§ **Problem description**
Filter the entries, keeping every line with the word "that".

------ Source material ------

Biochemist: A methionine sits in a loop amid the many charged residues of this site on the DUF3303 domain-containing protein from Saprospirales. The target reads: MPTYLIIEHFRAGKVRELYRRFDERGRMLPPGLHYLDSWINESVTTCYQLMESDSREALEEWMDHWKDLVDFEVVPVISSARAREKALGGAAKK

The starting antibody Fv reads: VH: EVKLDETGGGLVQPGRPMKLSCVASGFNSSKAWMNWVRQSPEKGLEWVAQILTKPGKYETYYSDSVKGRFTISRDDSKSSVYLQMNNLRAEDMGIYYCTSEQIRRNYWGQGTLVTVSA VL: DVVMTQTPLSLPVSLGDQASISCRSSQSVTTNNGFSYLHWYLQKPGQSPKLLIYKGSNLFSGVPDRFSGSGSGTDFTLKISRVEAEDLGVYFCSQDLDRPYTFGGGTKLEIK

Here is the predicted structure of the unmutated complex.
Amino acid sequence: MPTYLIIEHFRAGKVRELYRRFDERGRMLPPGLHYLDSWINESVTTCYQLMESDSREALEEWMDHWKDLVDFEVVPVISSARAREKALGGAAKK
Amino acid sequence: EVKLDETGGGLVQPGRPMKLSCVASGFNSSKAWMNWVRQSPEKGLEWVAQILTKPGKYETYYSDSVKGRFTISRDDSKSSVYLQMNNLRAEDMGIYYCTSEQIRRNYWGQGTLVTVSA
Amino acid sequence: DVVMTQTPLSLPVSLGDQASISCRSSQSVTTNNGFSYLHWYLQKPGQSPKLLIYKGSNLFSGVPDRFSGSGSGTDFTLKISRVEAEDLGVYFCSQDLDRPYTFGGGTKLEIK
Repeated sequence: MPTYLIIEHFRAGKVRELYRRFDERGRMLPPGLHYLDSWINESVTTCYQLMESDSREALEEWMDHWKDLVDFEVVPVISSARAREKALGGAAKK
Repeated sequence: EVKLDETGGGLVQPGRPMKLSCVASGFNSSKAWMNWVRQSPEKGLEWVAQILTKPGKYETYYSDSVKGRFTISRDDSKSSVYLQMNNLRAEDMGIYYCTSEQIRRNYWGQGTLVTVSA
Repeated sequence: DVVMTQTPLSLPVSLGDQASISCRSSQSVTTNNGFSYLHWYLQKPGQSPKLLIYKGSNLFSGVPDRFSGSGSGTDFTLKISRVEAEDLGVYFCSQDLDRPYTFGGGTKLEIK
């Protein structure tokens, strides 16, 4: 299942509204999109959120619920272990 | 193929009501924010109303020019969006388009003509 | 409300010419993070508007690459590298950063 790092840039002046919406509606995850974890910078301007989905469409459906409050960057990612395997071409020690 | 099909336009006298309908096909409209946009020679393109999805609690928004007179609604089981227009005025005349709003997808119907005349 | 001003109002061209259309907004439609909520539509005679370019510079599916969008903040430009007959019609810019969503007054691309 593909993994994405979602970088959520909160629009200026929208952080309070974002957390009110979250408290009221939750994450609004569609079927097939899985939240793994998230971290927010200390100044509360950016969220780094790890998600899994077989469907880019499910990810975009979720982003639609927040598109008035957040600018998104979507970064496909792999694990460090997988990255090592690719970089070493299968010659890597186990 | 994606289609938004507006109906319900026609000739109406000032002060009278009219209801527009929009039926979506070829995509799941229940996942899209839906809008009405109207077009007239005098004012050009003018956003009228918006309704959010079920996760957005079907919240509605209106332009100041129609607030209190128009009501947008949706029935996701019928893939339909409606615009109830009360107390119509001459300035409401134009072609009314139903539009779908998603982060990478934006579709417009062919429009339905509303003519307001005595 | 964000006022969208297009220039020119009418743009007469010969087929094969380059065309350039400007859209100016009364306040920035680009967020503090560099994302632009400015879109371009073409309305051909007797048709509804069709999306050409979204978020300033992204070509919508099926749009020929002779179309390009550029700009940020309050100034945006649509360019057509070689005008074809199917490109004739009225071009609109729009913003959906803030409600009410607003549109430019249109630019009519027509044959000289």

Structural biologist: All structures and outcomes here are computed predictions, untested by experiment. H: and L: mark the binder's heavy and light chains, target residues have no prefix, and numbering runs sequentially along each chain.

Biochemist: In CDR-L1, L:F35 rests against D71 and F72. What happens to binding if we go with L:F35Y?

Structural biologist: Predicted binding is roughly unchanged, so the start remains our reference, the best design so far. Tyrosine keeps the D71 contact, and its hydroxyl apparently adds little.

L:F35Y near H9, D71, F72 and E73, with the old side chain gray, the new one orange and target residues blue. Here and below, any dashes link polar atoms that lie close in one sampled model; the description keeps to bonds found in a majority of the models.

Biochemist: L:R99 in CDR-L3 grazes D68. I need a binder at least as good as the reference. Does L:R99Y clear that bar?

------

§ **Answer below**
L:F35Y near H9, D71, F72 and E73, with the old side chain gray, the new one orange and target residues blue. Here and below, any dashes link polar atoms that lie close in one sampled model; the description keeps to bonds found in a majority of the models.
Biochemist: L:R99 in CDR-L3 grazes D68. I need a binder at least as good as the reference. Does L:R99Y clear that bar?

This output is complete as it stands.